The trajectory of the International Strategy Project (ISP) needs delineation because it involved some of the most accomplished members of ET. At first, the focus was on breaking up conglomerate power and disempowering big business (Legassick 2007; Lewis 1991; Sparks 2003, 193). Initially, some of its core ideas – deconcentration of conglomerates, only slow and selective tariff reduction, focus on building R & D and state intervention behind particular industrial champions – were quite radical. The ISP clung to union coat-tails and promoted a corporatist view of economic decision-making, emphasising internal changes in the way production-orientated business structured labour processes (Joffe et al. 1993,1994).
The relationship with MERG became vaguer with time (Habib and Padayachee 2000; Padayachee and Sherbut 2011, 620–621). The MERG report described the relationship as one whereby MERG supported the approach of the ISP but not its framework. Gradually the ISP became less critical of South African business, more narrowly focused on structural change aimed at increasing manufacturing exports and inclined towards becoming a slightly maverick business consultancy. By 1994 Kaplinsky was open to the idea of reducing wages in the name of competitiveness11 (Kaplinsky 1994).
The ISP also came to embrace massive rapid tariff cuts and committed itself to promoting industrial productivity growth through firm consultancy (Bell 1997). Lewis went on after 1994 to formulate South African competition policy and become head of the Competition Board. A recent memoir opines that
… this role and importance of competition policy were, in my mind at least, bolstered by my increasing experience of the limitations – both managerial and political – that the state confronted in taking on the role as the instrument of economic growth and development. (Lewis 2012, 10)
The ISP would have a significant influence on the Ministry of Trade and Industry under the ANC but it did not have much success in achieving its desired reorientation of South African industry, a policy aspect which MERG had championed (Padayachee and Sherbut 2011, 613).
Other ET members shifted towards involvement in policy areas in which they had interest or expertise. Vishnu Padayachee, interested in Marxist and Keynesian ideas, and Brian Kahn remained important in MERG. Alan Hirsch, later a key advisor in the President's Office to Thabo Mbeki, was a MERG researcher as was Ramos. Kahn dropped out in time, however, while Padayachee remained a Steering Committee member.

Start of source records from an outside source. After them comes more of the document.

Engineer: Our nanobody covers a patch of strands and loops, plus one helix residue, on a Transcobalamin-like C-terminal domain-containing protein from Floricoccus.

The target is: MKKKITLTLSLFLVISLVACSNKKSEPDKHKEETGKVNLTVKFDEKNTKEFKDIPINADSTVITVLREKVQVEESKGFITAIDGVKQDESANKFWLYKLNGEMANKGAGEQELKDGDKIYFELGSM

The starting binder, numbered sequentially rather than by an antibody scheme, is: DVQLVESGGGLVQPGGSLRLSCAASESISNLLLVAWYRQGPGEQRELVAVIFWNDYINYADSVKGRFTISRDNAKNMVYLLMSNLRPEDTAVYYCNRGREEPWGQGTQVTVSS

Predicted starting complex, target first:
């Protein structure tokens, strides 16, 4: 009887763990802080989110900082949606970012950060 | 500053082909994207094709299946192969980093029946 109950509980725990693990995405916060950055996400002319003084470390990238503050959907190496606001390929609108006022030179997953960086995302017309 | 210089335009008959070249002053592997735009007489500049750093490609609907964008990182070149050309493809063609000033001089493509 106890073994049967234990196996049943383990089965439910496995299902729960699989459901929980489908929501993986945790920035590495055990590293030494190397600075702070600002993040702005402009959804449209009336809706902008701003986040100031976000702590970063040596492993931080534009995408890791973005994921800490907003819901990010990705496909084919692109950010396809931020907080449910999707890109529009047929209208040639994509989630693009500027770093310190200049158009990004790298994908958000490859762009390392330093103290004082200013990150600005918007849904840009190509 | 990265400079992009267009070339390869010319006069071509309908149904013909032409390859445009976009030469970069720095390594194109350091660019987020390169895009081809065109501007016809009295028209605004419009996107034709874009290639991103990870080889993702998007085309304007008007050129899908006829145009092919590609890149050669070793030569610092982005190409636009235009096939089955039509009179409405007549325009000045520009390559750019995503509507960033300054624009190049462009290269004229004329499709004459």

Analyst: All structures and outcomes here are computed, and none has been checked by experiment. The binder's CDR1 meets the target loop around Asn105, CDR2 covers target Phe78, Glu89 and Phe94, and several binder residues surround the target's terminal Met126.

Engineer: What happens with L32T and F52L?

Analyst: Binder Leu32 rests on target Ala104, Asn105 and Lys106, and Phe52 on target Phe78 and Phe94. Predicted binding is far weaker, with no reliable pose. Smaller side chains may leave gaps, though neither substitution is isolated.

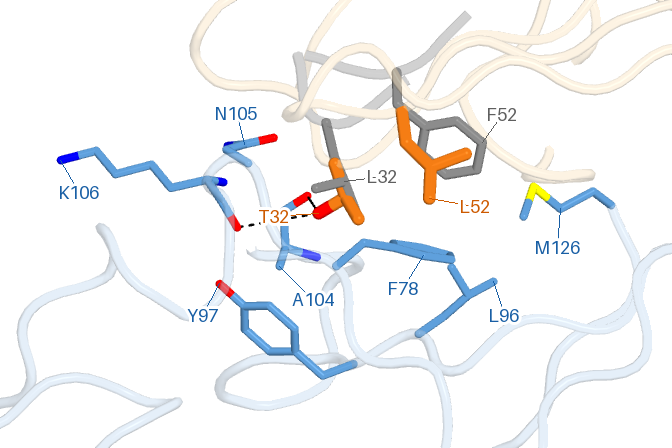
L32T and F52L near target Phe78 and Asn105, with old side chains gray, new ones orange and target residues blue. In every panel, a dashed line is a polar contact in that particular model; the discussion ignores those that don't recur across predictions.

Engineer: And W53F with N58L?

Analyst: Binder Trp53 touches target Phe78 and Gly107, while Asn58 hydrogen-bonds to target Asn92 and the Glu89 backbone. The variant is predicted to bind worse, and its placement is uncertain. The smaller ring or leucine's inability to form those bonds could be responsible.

MERG's brief was to forge an econometric model that could be brandished by the ANC to rival what the state would offer in negotiations. It was a given that this model would be capitalist but not necessarily neoliberal in outlook. However, it was also supposed to engage in more wide-ranging research. Fine in particular believed a complex range of policy inputs and institutional changes were more important than any model. MERG was intended to have a significant research base and hired a number of younger researchers. It was also supposed to train hundreds of black ‘economists’ in a short period of time, a Canadian fantasy idea which never happened but arguably was central to IDRC concerns.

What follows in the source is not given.